Hospital in Houston, Texas

Ben Taub Hospital is a public hospital located in Houston, Texas, within the Texas Medical Center. Having opened in May 1963, the hospital is owned and operated by the Harris Health System and is staffed by the faculty, residents, and students from Baylor College of Medicine.

Ben Taub is a Level I trauma center, one of three in Southeast Texas, the others being nearby Memorial Hermann–Texas Medical Center and University of Texas Medical Branch in Galveston. Kenneth Mattox, a trauma surgeon named Best Doctor in America five times, is the head of the trauma department. With 409 licensed beds, it is one of the busiest trauma centers in the United States, caring for over 106,000 emergency patients during its last fiscal year (March 1, 2010 to February 28, 2011). Ben Taub is also the only hospital in Houston with a psychiatric emergency department open 24 hours a day.
The hospital is named after Ben Taub (1889–1982), a real estate developer and businessman whose extensive behind-the-scenes philanthropic efforts helped transform Houston.
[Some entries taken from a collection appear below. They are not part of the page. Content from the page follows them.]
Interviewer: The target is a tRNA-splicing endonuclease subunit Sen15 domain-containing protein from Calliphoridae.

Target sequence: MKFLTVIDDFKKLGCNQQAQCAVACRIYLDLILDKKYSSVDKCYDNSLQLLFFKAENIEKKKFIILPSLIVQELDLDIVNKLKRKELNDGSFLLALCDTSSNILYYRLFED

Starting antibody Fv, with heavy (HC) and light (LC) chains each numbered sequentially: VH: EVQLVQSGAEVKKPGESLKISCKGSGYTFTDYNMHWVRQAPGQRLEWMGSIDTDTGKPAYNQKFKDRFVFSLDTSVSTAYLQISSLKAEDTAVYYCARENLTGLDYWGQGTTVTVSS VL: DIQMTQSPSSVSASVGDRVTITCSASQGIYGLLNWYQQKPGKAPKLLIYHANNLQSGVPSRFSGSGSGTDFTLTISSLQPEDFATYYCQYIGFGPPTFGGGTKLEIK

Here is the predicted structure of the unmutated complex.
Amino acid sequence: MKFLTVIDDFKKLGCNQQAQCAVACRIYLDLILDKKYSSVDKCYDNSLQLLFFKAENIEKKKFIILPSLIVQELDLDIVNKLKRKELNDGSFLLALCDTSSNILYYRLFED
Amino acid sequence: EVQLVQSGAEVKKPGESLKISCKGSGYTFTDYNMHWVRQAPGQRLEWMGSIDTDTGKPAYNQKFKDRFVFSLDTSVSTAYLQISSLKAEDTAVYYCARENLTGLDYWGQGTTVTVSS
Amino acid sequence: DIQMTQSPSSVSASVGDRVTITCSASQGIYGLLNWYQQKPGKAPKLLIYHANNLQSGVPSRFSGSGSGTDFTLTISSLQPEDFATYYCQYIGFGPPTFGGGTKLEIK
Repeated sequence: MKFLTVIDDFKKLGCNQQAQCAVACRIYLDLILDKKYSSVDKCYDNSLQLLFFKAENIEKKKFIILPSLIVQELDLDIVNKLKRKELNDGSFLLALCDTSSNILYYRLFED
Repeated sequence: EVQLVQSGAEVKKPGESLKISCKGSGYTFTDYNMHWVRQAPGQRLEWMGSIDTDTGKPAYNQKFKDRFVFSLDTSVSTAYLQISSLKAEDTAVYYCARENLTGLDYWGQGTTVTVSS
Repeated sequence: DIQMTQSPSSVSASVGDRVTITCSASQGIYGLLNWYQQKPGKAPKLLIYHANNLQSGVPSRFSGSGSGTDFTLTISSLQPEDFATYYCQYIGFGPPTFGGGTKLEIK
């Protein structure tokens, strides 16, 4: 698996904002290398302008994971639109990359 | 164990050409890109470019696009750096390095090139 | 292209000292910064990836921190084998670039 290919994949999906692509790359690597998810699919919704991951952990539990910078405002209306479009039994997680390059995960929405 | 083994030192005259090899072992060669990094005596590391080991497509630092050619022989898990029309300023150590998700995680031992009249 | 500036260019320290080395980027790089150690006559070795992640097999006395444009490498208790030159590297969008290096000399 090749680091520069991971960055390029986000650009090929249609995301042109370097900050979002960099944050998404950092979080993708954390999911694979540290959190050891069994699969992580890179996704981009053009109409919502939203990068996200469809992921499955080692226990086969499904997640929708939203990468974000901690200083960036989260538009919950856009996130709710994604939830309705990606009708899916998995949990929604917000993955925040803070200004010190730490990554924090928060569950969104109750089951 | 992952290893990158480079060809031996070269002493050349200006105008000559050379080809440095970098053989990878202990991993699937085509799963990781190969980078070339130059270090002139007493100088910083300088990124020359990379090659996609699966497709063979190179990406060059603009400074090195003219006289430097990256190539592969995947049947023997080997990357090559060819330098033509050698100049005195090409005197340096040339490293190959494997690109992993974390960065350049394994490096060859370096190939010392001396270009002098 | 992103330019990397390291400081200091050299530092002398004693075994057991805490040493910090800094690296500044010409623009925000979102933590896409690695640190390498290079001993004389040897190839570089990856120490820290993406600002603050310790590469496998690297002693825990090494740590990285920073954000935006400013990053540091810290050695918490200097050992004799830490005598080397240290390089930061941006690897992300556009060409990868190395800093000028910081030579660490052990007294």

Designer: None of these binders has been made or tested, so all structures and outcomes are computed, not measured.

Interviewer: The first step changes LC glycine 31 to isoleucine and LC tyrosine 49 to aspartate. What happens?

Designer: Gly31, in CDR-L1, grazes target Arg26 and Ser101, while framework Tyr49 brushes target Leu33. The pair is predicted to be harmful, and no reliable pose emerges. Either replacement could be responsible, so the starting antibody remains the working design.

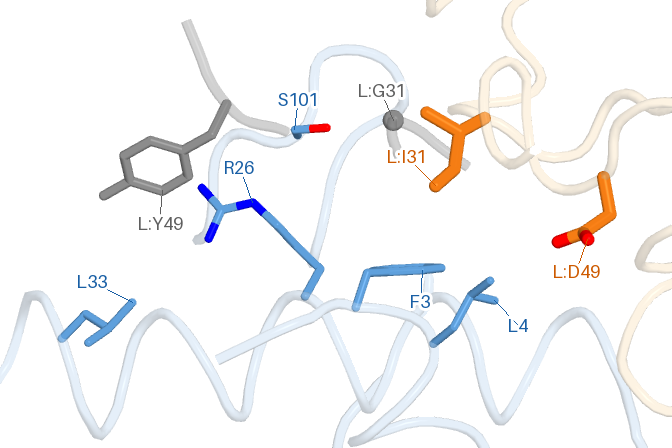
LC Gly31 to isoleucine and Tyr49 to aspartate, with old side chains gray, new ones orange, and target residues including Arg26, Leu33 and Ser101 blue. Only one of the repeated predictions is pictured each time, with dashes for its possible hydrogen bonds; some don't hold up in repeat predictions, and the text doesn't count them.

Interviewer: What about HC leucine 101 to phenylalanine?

As of 1998 the hospital district designated much of the county, including central, southern, and western portions, to Ben Taub.

==History==
The original Ben Taub hospital opened in May 1963 and was closed when the current Ben Taub opened on January 12, 1990. The hospital district intended to renovate the old Ben Taub and have two new additional hospitals opened, but the hospital district encountered financial difficulties in the 1990s. In 2012, the district announced that it will begin renovating the old Ben Taub for $38 million.

Circa 2004 about 4200 sqft of space was added to the emergency room area.